2.3. Appellant betoogt dat hij de inkt niet bewust in het oppervlaktewater heeft gebracht en daarom niet als overtreder kan worden aangemerkt. Hij voert daartoe aan dat het vat niet door hem maar door de chauffeur van de truck was lek gestoken en dat hij zich er niet van bewust was dat de inkt via de straatkolk in de sloot terecht kwam.

2.3.1. Vast staat dat appellant huurder is van het perceel waarop de blauwe vloeistof uit het lekke vat is gestroomd, vanwaar die vloeistof via de straatkolk in de poldersloot is terechtgekomen. De aldus reeds ontstane overtreding van de Wvo is voortgezet doordat appellant een groot deel van de blauwe vloeistof in de straatkolk heeft geveegd. Gelet hierop dient hij als overtreder te worden aangemerkt. Of hij zich er van bewust was dat de vloeistof die hij in de straatkolk veegde, aldus in de sloot terechtkwam, is in dit verband niet van belang.

De beroepsgrond slaagt niet.

2.4. Appellant bestrijdt dat de situatie dermate spoedeisend was dat het toepassen van spoedeisende bestuursdwang gerechtvaardigd was. Hij voert daartoe aan dat verweerder pas enkele uren nadat hij van het voorval op de hoogte was gebracht, tot het afdammen van de sloot is overgegaan. Zeker nadat die afdamming had plaatsgevonden, was de situatie niet meer spoedeisend, zodat hem toen alsnog gelegenheid had moeten worden gegeven zelf voor de schoonmaakwerkzaamheden zorg te dragen.

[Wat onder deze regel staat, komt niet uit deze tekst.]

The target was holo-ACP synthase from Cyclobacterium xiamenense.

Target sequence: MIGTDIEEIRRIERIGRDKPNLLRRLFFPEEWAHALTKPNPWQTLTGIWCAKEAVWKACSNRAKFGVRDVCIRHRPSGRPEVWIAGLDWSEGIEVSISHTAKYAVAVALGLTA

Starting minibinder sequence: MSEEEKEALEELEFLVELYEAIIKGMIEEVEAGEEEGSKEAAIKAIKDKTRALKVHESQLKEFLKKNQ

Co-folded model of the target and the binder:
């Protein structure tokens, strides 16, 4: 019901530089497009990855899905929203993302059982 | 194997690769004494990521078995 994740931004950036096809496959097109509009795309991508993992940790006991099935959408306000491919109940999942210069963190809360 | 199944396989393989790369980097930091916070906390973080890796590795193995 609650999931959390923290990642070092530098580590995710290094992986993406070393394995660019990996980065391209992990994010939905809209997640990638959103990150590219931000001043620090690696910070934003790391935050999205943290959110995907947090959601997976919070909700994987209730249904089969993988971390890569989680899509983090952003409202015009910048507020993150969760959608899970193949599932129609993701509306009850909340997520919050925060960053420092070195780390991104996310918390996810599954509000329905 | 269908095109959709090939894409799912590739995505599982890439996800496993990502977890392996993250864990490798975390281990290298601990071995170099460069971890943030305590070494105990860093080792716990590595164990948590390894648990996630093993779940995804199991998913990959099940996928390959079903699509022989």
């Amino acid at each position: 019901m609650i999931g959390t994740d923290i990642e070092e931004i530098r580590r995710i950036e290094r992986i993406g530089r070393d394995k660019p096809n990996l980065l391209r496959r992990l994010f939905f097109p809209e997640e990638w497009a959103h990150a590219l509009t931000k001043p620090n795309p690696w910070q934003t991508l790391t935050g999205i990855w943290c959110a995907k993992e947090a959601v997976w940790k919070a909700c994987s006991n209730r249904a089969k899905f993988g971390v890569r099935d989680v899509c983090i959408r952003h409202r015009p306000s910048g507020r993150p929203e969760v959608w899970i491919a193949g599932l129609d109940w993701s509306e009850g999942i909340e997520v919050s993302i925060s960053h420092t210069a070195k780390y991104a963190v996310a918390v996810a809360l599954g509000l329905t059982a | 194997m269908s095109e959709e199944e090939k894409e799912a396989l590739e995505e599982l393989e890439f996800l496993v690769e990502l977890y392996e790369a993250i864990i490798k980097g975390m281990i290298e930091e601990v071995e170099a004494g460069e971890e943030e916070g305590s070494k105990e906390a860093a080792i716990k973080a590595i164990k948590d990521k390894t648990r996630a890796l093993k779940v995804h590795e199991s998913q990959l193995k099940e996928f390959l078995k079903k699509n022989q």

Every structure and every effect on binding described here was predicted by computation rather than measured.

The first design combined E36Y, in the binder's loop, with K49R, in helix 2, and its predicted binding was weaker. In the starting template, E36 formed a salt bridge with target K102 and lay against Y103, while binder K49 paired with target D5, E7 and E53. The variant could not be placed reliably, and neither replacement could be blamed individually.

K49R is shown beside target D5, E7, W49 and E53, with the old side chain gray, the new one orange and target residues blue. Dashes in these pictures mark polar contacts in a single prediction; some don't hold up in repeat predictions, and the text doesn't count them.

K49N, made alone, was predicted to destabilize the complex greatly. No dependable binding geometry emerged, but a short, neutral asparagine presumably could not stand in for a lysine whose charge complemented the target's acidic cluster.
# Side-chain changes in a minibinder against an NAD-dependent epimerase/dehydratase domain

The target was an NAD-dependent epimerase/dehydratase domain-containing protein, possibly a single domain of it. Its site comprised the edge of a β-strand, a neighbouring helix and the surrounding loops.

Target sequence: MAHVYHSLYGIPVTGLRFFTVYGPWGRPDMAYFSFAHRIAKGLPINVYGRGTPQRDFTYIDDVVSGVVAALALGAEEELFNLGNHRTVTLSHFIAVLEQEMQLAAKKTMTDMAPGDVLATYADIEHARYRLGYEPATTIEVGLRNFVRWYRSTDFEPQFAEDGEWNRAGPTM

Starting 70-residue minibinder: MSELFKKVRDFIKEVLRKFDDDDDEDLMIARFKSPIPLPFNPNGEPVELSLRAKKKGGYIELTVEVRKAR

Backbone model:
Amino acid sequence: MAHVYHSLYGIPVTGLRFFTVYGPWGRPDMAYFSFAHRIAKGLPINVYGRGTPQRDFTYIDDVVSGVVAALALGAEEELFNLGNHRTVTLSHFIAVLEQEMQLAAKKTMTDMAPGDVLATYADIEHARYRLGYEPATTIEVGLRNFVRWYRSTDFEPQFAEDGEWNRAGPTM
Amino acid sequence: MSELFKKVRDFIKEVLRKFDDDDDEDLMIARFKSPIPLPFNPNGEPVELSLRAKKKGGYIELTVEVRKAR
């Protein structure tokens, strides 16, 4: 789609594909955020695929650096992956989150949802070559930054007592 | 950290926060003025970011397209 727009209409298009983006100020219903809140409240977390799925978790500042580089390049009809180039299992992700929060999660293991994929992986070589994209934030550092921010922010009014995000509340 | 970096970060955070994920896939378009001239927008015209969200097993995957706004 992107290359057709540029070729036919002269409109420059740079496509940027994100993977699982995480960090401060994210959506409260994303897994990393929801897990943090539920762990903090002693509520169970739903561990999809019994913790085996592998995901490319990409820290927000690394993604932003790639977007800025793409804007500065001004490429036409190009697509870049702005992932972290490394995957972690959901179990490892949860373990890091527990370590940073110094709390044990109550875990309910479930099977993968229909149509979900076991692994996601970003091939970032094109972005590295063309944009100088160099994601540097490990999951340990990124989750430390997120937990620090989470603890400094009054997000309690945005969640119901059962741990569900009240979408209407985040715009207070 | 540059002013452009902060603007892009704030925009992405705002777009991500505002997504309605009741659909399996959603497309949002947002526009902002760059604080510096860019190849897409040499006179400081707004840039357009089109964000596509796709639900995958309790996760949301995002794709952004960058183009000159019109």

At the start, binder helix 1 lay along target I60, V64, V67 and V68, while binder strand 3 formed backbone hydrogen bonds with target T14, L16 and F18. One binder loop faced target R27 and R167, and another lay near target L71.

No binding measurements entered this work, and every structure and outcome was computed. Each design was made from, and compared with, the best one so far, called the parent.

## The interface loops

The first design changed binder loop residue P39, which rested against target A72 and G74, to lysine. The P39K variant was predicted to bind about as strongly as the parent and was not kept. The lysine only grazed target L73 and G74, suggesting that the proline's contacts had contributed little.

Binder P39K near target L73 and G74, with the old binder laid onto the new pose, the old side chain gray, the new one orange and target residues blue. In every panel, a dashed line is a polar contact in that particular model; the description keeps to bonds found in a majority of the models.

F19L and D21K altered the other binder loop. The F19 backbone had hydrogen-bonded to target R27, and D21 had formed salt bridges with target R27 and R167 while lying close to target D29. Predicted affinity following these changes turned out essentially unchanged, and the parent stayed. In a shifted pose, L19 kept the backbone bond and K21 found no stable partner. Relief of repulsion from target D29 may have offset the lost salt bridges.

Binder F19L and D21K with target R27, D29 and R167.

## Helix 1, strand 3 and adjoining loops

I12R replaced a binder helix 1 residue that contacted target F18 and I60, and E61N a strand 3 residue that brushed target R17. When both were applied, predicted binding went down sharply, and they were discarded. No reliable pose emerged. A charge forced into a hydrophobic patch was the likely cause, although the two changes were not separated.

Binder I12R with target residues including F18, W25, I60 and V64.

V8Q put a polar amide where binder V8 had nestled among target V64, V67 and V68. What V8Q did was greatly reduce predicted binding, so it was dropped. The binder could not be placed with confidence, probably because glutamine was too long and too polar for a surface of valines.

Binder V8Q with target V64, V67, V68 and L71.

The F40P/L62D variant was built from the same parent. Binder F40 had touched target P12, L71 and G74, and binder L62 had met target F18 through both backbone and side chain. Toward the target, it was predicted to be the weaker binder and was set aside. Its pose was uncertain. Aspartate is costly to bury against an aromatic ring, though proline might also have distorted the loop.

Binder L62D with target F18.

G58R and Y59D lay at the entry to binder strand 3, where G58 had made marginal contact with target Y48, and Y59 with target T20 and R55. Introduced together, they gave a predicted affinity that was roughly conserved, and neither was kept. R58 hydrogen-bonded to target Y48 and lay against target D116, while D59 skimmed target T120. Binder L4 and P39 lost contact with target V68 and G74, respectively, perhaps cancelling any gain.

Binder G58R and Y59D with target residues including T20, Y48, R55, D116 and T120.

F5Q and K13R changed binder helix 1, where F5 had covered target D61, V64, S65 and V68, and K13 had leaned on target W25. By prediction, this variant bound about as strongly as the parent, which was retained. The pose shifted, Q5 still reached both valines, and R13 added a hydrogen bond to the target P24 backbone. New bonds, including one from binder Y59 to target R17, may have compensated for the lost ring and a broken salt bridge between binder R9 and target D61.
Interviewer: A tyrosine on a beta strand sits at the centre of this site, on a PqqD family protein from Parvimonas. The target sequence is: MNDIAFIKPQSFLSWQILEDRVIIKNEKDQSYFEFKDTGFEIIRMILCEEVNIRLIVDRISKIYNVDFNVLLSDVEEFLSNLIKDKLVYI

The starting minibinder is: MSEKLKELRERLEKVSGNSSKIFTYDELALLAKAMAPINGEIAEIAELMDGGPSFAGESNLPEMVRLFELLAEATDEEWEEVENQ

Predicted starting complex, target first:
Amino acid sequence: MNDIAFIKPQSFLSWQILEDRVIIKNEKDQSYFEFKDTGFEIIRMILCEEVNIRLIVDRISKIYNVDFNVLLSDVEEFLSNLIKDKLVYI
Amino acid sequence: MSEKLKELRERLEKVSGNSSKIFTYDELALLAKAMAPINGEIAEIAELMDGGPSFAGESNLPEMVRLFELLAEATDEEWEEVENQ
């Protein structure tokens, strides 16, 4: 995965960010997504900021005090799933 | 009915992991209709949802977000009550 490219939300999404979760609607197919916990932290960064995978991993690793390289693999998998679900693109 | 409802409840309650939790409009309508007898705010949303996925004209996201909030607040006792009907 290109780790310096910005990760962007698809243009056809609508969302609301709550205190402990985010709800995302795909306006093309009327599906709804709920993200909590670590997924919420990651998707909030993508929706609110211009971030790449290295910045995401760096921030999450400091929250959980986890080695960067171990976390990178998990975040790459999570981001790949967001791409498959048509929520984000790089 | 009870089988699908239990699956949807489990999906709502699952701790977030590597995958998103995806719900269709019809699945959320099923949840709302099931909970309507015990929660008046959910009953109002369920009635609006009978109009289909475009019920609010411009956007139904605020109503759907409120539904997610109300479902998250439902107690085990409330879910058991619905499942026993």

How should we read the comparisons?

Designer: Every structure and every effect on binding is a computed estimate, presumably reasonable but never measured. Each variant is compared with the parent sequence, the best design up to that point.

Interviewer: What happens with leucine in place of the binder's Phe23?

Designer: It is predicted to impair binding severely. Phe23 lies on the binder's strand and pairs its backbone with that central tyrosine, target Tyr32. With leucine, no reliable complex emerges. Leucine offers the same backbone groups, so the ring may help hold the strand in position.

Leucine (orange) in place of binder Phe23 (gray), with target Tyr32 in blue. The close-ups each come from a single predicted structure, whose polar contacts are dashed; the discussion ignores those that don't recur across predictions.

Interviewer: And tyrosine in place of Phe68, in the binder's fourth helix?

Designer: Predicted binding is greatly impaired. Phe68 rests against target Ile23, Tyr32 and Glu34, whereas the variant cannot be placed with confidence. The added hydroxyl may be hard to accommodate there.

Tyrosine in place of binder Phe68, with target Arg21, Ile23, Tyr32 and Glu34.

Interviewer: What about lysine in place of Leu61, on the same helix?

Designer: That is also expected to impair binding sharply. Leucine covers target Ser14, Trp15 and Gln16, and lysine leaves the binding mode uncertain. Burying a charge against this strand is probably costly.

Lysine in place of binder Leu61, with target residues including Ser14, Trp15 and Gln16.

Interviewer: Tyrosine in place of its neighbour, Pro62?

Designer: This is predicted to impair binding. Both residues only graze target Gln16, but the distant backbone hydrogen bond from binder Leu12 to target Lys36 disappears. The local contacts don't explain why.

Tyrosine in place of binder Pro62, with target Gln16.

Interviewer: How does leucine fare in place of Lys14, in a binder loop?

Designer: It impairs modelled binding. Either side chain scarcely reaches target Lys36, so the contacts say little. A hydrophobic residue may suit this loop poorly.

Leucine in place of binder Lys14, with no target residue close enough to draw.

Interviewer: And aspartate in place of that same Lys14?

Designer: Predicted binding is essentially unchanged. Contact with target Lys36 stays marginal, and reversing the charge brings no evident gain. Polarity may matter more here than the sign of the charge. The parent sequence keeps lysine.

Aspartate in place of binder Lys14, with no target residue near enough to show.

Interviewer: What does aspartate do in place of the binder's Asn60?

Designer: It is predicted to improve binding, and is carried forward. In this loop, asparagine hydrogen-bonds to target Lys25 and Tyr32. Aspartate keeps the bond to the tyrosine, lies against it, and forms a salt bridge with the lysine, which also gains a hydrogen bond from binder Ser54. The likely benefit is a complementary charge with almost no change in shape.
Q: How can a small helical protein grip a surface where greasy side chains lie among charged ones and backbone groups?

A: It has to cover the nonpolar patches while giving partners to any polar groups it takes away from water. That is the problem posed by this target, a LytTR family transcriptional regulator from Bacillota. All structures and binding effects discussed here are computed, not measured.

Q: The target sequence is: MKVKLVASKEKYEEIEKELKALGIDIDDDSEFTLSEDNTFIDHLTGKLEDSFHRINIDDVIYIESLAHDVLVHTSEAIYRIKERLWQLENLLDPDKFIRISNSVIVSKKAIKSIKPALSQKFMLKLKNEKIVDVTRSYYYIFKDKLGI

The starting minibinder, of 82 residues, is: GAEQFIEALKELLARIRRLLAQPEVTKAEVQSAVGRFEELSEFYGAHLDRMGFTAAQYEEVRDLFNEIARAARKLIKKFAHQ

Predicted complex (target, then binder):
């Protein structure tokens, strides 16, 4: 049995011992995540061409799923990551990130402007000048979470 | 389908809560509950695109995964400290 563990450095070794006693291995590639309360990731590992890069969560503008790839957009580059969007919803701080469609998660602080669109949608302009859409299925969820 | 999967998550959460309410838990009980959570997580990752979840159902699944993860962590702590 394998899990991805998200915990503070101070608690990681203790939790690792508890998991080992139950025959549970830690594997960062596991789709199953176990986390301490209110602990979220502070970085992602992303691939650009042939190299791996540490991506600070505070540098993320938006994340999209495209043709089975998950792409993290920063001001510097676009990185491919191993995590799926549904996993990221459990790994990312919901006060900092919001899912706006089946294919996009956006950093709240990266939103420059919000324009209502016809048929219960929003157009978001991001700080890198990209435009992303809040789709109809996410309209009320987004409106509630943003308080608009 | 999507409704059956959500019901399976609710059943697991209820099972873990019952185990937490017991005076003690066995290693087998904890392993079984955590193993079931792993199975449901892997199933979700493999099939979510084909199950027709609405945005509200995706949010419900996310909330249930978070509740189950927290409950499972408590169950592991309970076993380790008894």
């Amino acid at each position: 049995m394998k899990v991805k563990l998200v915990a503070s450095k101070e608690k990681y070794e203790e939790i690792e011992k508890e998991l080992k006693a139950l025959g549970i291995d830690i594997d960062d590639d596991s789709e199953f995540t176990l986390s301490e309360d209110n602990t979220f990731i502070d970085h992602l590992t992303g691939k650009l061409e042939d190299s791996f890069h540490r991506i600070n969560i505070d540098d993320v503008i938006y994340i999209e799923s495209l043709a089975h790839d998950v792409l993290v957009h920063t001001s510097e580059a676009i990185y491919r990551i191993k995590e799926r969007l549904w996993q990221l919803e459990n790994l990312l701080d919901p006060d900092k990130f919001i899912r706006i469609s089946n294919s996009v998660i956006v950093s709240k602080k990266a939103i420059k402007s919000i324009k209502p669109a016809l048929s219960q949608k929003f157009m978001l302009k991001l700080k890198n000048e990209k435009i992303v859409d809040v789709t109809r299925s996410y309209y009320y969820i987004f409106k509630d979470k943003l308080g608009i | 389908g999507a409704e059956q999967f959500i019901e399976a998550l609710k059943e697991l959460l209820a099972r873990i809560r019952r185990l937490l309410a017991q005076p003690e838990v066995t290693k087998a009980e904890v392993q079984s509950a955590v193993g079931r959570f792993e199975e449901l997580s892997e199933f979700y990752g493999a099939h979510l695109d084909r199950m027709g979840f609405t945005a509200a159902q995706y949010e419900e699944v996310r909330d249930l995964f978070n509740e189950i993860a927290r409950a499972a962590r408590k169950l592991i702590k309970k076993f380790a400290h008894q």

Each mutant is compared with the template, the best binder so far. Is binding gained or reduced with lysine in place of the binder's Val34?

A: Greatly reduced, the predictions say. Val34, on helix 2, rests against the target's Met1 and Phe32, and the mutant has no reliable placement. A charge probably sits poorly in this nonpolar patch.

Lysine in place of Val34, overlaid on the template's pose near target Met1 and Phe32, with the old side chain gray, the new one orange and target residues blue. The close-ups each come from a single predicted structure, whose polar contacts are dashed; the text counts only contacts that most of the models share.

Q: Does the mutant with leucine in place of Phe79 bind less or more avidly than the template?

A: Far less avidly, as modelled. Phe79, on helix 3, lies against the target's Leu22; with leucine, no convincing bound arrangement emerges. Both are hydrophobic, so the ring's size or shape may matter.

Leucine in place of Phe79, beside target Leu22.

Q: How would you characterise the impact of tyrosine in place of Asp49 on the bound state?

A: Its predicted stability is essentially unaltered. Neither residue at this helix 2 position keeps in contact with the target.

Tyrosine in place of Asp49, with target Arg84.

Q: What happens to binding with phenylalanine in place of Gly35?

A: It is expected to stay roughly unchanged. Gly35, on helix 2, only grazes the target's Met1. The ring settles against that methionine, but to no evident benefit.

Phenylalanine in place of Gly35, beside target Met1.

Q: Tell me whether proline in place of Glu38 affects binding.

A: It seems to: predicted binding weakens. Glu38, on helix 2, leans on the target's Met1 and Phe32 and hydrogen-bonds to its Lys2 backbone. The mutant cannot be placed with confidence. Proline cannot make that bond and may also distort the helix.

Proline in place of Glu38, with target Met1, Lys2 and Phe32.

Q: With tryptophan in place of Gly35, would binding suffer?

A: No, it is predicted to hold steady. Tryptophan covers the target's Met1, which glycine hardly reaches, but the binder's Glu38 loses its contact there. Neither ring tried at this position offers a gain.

2.4.1. Verweerder stelt zich op het standpunt dat de verontreiniging door een gespecialiseerd bedrijf diende te worden behandeld. Gezien de onzorgvuldigheid waarmee appellant de op zijn perceel gestroomde vloeistof had verwijderd, achtte verweerder het niet verantwoord appellant de gelegenheid te bieden zelf voor het behandelen van de verontreiniging zorg te dragen. Appellant heeft ook in de dagen na de calamiteit op geen enkele wijze verzocht die gelegenheid te krijgen, hoewel hij uit telefonische contacten met verweerder wist dat deze een gespecialiseerd bedrijf had ingeschakeld en voornemens was de kosten op appellant te verhalen. Dat eerst vijf dagen na de verontreiniging met de verwijdering is begonnen, hangt volgens verweerder samen met de onbekendheid van de samenstelling van de lozing en met de omvang van de verontreiniging die een aantal dagen vergde voor het tot stand brengen van de benodigde vergunningen, het verkrijgen van vervoersbewijzen en het inschakelen van een eindverwerker.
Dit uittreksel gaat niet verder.